(EXERCISE MATERIAL)

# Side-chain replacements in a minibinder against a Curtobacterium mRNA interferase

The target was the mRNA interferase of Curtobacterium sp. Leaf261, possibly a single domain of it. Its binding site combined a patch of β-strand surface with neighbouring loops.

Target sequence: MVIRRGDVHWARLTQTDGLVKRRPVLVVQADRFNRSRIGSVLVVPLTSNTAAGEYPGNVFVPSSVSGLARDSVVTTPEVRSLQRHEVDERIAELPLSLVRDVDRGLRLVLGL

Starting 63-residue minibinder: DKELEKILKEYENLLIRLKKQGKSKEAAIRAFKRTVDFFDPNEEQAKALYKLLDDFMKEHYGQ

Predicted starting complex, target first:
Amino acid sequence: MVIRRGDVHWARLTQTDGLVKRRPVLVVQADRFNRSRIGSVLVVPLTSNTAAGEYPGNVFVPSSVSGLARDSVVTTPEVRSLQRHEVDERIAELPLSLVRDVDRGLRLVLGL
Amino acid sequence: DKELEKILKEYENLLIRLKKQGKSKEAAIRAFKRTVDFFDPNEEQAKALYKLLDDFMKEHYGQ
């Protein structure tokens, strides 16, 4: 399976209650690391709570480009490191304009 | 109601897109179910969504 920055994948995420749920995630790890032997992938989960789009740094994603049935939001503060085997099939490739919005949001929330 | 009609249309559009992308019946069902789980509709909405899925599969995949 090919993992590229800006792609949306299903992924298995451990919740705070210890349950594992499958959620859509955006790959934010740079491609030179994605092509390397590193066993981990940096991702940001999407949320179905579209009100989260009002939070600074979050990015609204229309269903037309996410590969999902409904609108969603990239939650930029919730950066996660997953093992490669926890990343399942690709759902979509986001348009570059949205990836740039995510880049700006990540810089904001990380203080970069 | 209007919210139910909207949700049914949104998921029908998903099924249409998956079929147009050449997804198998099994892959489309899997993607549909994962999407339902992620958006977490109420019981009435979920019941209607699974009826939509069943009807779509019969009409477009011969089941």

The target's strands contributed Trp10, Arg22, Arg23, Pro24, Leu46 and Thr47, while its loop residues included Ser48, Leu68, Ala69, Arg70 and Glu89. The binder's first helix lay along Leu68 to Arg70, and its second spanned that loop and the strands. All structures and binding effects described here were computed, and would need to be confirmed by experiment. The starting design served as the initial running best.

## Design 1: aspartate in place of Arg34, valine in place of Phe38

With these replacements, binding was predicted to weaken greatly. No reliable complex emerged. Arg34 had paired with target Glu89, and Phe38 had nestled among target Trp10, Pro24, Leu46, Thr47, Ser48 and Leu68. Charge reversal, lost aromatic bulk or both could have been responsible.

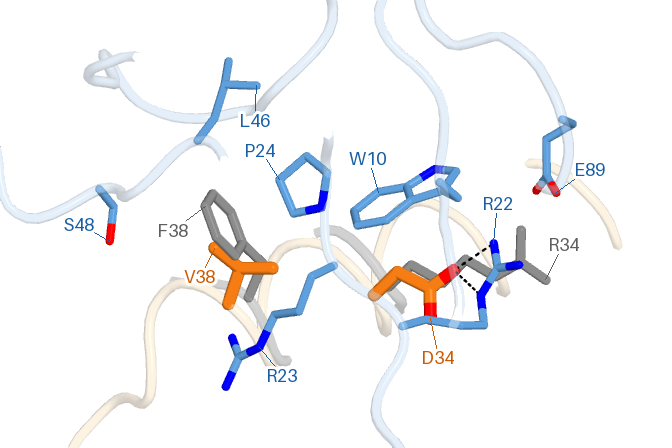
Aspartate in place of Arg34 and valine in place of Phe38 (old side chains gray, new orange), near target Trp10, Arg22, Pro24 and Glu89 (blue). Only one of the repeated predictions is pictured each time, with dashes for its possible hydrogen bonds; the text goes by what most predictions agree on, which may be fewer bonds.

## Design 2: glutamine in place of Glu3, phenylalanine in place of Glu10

(End EXERCISE MATERIAL)

## EXERCISE DIRECTIONS
Starting at the line that contains "Aspartate in place of Arg34 and", retype each remaining line of the records exactly; that line and the last line are both included.

## WRITTEN SOLUTION
Aspartate in place of Arg34 and valine in place of Phe38 (old side chains gray, new orange), near target Trp10, Arg22, Pro24 and Glu89 (blue). Only one of the repeated predictions is pictured each time, with dashes for its possible hydrogen bonds; the text goes by what most predictions agree on, which may be fewer bonds.

## Design 2: glutamine in place of Glu3, phenylalanine in place of Glu10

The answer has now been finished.